- [AIM OF THE EXERCISE]:
Below are records; work out how many of their lines contain "model" and give only that number.

- [EXTRACTED MATERIAL]:

- - - -

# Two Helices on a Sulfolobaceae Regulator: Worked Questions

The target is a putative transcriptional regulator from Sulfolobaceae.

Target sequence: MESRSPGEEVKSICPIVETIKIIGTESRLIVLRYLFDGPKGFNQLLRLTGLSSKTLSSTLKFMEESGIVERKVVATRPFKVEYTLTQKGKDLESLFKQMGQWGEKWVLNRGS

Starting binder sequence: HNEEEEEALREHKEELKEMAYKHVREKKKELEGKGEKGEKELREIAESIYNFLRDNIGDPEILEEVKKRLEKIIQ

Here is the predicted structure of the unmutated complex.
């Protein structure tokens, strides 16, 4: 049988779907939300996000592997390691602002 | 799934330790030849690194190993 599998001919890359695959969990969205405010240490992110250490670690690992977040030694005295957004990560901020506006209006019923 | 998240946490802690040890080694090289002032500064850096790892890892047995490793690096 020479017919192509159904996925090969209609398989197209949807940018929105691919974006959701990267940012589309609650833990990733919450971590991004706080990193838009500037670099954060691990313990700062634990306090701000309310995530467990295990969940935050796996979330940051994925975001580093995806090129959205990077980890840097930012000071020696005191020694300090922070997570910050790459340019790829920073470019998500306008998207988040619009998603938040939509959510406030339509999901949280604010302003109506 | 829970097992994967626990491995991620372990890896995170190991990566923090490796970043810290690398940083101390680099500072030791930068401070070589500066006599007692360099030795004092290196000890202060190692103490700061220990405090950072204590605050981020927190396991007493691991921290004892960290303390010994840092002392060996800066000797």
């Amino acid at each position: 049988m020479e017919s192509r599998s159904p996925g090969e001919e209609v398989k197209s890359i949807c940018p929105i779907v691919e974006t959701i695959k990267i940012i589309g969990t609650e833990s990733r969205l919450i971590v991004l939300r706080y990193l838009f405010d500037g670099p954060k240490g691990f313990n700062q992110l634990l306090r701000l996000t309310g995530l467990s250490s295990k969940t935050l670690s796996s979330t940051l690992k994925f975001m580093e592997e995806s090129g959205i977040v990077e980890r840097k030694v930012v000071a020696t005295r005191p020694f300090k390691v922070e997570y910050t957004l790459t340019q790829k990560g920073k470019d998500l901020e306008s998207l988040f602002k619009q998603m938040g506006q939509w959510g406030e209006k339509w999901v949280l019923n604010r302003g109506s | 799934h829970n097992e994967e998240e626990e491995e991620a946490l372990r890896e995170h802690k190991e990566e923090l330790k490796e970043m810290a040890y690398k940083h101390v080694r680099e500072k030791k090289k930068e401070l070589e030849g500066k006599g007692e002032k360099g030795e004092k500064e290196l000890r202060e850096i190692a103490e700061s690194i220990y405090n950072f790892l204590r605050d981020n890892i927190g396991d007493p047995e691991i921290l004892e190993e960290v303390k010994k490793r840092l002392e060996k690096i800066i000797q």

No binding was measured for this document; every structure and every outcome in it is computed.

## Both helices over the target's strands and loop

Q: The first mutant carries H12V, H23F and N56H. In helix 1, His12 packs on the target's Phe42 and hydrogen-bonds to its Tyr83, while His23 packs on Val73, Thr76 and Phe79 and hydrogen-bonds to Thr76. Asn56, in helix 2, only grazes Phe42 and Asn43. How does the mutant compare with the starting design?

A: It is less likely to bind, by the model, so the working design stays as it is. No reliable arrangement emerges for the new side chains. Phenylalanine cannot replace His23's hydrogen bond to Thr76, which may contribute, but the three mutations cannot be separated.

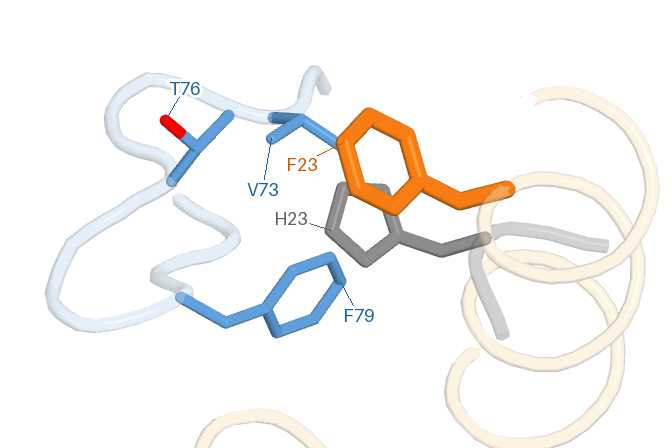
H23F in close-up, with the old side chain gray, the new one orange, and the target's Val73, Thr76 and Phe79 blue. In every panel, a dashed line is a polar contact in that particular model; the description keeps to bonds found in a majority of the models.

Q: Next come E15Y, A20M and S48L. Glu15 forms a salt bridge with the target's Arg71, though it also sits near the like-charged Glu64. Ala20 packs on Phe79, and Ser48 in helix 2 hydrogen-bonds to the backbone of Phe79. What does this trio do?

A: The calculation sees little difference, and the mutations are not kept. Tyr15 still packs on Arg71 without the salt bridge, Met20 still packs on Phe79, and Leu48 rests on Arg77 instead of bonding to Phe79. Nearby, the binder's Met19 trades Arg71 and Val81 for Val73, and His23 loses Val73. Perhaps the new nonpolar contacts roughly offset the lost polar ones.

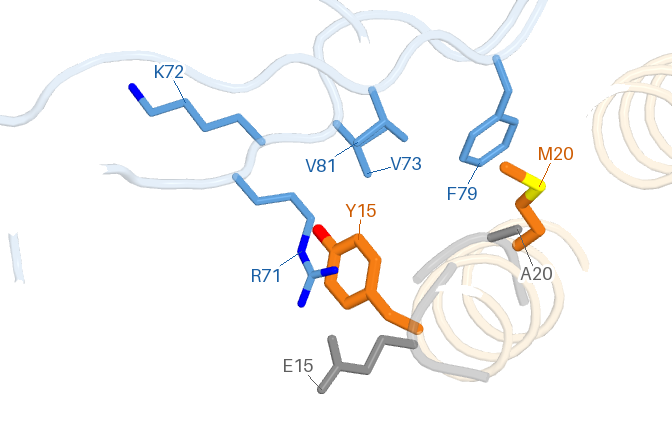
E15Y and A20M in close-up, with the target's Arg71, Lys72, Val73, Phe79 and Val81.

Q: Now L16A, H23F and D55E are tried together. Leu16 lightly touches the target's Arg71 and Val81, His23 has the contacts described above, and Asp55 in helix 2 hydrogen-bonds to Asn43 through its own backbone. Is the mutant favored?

- - - -

- [OUTPUT BELOW]:
2